What needs to be done:
All records must be restated word for word.

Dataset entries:
..........
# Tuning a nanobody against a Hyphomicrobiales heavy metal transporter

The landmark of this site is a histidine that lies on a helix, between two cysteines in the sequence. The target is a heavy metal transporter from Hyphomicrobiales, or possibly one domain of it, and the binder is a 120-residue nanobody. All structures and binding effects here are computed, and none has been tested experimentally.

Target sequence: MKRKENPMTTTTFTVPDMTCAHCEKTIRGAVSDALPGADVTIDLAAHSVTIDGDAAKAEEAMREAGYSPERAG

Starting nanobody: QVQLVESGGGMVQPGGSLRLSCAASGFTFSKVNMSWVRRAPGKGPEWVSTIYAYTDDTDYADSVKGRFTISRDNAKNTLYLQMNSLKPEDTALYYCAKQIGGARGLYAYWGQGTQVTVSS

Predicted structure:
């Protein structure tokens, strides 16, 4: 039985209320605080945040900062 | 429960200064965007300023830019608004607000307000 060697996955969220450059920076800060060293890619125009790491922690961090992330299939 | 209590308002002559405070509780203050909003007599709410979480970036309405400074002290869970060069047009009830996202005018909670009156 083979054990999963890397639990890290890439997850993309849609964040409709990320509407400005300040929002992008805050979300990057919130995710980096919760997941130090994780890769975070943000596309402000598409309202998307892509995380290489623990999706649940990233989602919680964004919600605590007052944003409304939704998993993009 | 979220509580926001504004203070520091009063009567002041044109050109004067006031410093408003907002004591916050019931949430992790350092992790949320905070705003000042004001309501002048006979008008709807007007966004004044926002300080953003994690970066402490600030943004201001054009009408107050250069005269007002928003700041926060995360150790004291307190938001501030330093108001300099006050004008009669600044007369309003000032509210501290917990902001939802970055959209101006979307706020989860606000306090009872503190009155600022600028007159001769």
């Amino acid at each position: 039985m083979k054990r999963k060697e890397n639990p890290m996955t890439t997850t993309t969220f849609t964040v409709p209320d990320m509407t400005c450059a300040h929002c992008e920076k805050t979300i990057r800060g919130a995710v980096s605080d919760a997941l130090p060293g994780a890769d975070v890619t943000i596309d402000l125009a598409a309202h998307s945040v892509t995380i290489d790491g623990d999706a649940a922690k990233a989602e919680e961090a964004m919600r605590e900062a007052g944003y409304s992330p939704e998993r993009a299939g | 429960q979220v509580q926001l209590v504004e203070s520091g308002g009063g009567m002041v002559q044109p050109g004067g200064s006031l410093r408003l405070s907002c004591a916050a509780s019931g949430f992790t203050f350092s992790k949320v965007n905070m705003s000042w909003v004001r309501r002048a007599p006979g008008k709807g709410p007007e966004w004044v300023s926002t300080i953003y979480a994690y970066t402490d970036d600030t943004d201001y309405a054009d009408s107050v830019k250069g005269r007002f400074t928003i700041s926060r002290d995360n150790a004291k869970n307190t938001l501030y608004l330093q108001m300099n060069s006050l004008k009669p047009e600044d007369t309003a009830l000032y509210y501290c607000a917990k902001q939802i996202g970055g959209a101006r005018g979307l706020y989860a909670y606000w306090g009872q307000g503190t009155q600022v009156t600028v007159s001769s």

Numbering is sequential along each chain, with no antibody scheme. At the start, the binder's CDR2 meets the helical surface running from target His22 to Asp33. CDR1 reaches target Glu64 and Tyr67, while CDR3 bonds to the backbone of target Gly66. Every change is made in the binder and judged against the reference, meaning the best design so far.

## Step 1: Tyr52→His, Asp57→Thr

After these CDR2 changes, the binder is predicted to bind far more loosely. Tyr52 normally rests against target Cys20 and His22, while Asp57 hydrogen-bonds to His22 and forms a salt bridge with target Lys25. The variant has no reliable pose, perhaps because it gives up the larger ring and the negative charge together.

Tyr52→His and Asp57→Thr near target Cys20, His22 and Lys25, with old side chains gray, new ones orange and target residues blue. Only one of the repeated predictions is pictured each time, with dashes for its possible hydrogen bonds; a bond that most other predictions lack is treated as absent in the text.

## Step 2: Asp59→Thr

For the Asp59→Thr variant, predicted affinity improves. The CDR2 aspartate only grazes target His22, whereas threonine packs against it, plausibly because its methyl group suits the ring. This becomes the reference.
..........
Answer space:
# Tuning a nanobody against a Hyphomicrobiales heavy metal transporter

The landmark of this site is a histidine that lies on a helix, between two cysteines in the sequence. The target is a heavy metal transporter from Hyphomicrobiales, or possibly one domain of it, and the binder is a 120-residue nanobody. All structures and binding effects here are computed, and none has been tested experimentally.

Target sequence: MKRKENPMTTTTFTVPDMTCAHCEKTIRGAVSDALPGADVTIDLAAHSVTIDGDAAKAEEAMREAGYSPERAG

Starting nanobody: QVQLVESGGGMVQPGGSLRLSCAASGFTFSKVNMSWVRRAPGKGPEWVSTIYAYTDDTDYADSVKGRFTISRDNAKNTLYLQMNSLKPEDTALYYCAKQIGGARGLYAYWGQGTQVTVSS

Predicted structure:
């Protein structure tokens, strides 16, 4: 039985209320605080945040900062 | 429960200064965007300023830019608004607000307000 060697996955969220450059920076800060060293890619125009790491922690961090992330299939 | 209590308002002559405070509780203050909003007599709410979480970036309405400074002290869970060069047009009830996202005018909670009156 083979054990999963890397639990890290890439997850993309849609964040409709990320509407400005300040929002992008805050979300990057919130995710980096919760997941130090994780890769975070943000596309402000598409309202998307892509995380290489623990999706649940990233989602919680964004919600605590007052944003409304939704998993993009 | 979220509580926001504004203070520091009063009567002041044109050109004067006031410093408003907002004591916050019931949430992790350092992790949320905070705003000042004001309501002048006979008008709807007007966004004044926002300080953003994690970066402490600030943004201001054009009408107050250069005269007002928003700041926060995360150790004291307190938001501030330093108001300099006050004008009669600044007369309003000032509210501290917990902001939802970055959209101006979307706020989860606000306090009872503190009155600022600028007159001769």
């Amino acid at each position: 039985m083979k054990r999963k060697e890397n639990p890290m996955t890439t997850t993309t969220f849609t964040v409709p209320d990320m509407t400005c450059a300040h929002c992008e920076k805050t979300i990057r800060g919130a995710v980096s605080d919760a997941l130090p060293g994780a890769d975070v890619t943000i596309d402000l125009a598409a309202h998307s945040v892509t995380i290489d790491g623990d999706a649940a922690k990233a989602e919680e961090a964004m919600r605590e900062a007052g944003y409304s992330p939704e998993r993009a299939g | 429960q979220v509580q926001l209590v504004e203070s520091g308002g009063g009567m002041v002559q044109p050109g004067g200064s006031l410093r408003l405070s907002c004591a916050a509780s019931g949430f992790t203050f350092s992790k949320v965007n905070m705003s000042w909003v004001r309501r002048a007599p006979g008008k709807g709410p007007e966004w004044v300023s926002t300080i953003y979480a994690y970066t402490d970036d600030t943004d201001y309405a054009d009408s107050v830019k250069g005269r007002f400074t928003i700041s926060r002290d995360n150790a004291k869970n307190t938001l501030y608004l330093q108001m300099n060069s006050l004008k009669p047009e600044d007369t309003a009830l000032y509210y501290c607000a917990k902001q939802i996202g970055g959209a101006r005018g979307l706020y989860a909670y606000w306090g009872q307000g503190t009155q600022v009156t600028v007159s001769s």

Numbering is sequential along each chain, with no antibody scheme. At the start, the binder's CDR2 meets the helical surface running from target His22 to Asp33. CDR1 reaches target Glu64 and Tyr67, while CDR3 bonds to the backbone of target Gly66. Every change is made in the binder and judged against the reference, meaning the best design so far.

## Step 1: Tyr52→His, Asp57→Thr

After these CDR2 changes, the binder is predicted to bind far more loosely. Tyr52 normally rests against target Cys20 and His22, while Asp57 hydrogen-bonds to His22 and forms a salt bridge with target Lys25. The variant has no reliable pose, perhaps because it gives up the larger ring and the negative charge together.

Tyr52→His and Asp57→Thr near target Cys20, His22 and Lys25, with old side chains gray, new ones orange and target residues blue. Only one of the repeated predictions is pictured each time, with dashes for its possible hydrogen bonds; a bond that most other predictions lack is treated as absent in the text.

## Step 2: Asp59→Thr

For the Asp59→Thr variant, predicted affinity improves. The CDR2 aspartate only grazes target His22, whereas threonine packs against it, plausibly because its methyl group suits the ring. This becomes the reference.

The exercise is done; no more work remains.